Anyone who’s tried to make a living as a writer likely knows all-too-well the pain of rejection. You spend months, maybe years, crafting your first novel, pouring your heart and soul into your work and praying this book will be your ticket to the success you’ve always dreamed about. You send your manuscript off to literary agents and book publishers, so full of hope and promise. And then … you discover the heartbreaking letdown of your first rejection letter. The more of these letters you receive, the more you begin to doubt yourself, until finally, you reach the moment you’ve always dreaded — the moment where you have to ask yourself if maybe it’s time to let go of that dream.

This is the place struggling 30-something writer Rory Jansen (Bradley Cooper) has reached. He’s dreamed of becoming a writer for a long time, but when he finally finishes his novel, he’s informed it is well-written but just not publishable. Scores of rejection letters follow as he tries to send his novel off to other publishers, and he feels his life and his dreams slowly beginning to unravel. He’s just about to give up when he happens upon an intriguing but ethically questionable opportunity.

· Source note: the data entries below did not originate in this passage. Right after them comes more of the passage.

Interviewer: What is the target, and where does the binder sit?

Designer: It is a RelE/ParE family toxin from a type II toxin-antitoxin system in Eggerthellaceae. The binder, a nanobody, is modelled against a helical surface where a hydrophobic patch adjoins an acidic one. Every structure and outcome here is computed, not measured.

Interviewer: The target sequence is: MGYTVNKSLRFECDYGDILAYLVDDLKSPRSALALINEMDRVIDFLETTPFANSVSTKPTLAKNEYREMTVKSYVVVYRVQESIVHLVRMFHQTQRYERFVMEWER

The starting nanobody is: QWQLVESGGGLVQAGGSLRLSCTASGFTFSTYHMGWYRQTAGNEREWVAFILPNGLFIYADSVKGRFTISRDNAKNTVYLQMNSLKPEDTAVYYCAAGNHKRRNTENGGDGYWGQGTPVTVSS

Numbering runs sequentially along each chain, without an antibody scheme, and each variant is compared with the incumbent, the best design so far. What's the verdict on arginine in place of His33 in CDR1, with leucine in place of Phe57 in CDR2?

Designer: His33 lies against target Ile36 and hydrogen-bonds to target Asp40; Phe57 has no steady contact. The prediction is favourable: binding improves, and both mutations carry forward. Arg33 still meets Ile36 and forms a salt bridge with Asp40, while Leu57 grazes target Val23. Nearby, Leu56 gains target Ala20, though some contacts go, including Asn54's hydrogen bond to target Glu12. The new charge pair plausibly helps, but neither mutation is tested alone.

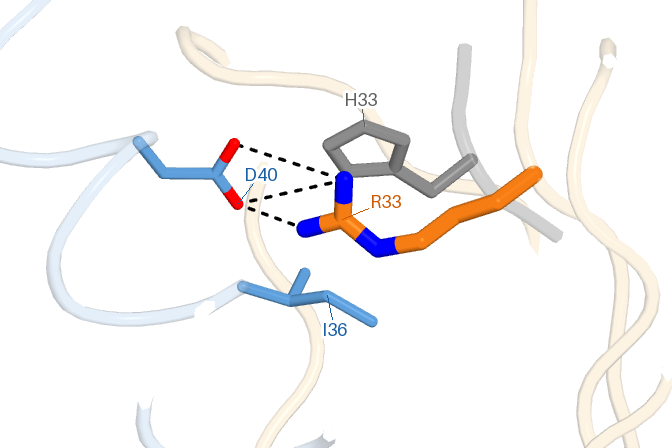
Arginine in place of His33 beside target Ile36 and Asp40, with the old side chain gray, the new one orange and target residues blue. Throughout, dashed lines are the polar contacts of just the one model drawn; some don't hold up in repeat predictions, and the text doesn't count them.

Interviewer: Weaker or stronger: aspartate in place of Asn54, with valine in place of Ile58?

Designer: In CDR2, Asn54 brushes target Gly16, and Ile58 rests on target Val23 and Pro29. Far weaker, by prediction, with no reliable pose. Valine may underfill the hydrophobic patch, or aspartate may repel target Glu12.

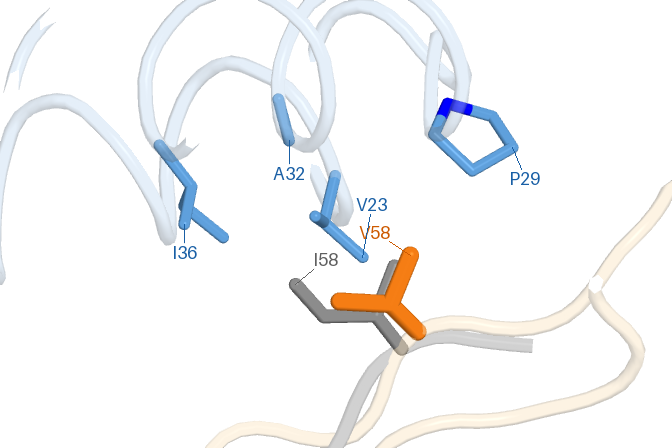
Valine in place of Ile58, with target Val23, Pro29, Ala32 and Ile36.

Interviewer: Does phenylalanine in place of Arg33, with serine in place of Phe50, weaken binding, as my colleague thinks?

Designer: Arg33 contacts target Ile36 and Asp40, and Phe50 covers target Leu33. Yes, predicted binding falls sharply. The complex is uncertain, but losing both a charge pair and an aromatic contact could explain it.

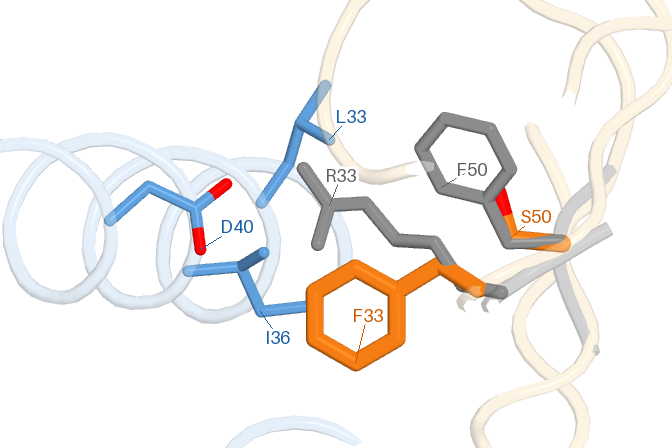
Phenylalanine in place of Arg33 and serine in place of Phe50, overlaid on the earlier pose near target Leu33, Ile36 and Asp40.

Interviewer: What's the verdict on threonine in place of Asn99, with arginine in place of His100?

He finds a manuscript inside an antique briefcase his wife (Zoe Saldana) purchased for him on their honeymoon in Paris. The author didn’t place his or her name on the manuscript, but the minute Rory starts reading it, he realizes it’s brilliant. He ends up retyping the novel, just to see what it would feel like to write those words, and then his wife reads it, mistaking it for his own and urging him to try to get it published. Though he knows deep down it isn’t right, Rory markets the manuscript as his own, and he becomes a literary sensation. He keeps trying to bury his lingering guilt, and he almost succeeds until one day he meets a mysterious elderly man (Jeremy Irons) who wants to tell him a story — the story of how he is the actual author of Rory’s book, and about the heartbreak that drove him to write the words in that book. Now Rory is faced with a terrible choice: Does he tell the truth and ruin his own career, or does he continue to carry this horrible secret, knowing the pain his lie has caused the book’s real author?

“The Words” weaves several story lines together, using an author (Dennis Quaid) who may also be guilty of plagiarism to narrate Rory’s story, as well as the old man’s story through flashbacks. Although it’s not a flawless film, I did enjoy it, and it has an interesting narrative concept.

The film makers have assembled a strong ensemble cast that includes Bradley Cooper, Jeremy Irons, Zoe Saldana, Dennis Quaid, Olivia Wilde and Ben Barnes. Cooper turns in a fine, understated performance here as Rory. His character smiles and tries to go through the motions, but you can always see the lingering pain in his eyes that shows what keeping this secret has cost him. Irons also is excellent in his role as the unnamed “Old Man”; he tells his story with such power and conviction that it commands Rory’s attention, and it will command the audience’s attention, as well. Ben Barnes does a nice job as a younger version of the “Old Man,” beginning the tale with a sense of wide-eyed, innocent charm and then slowly losing that idealism as life strips away his dreams. The parts where Jeremy Irons is telling his character’s story, and the flashbacks to World War II era France, are the strongest parts of the movie, along with the interactions between Rory and the Old Man.

The film’s weak link is probably the plot thread involving Dennis Quaid as the author Clay Hammond and Olivia Wilde as his very persistent fan. Although this plot thread is intended to tie the rest of the story together, upon reflection I felt this particular story line wasn’t really necessary, and it detracts from the power of Rory and the Old Man’s stories. I do like complex plots that blend multiple layers of narrative together, but I think in this case, less would have been more. Rory and the Old Man are the most compelling characters in the film, and I wish the film makers had kept the focus on them. Cutting out the Dennis Quaid/Olivia Wilde plot line also may have given the film makers more time to show Bradley Cooper and Jeremy Irons’ characters interacting, and tell how Rory’s final decision regarding what to do about the Old Man’s revelation impacts his life and his long-term career as a writer.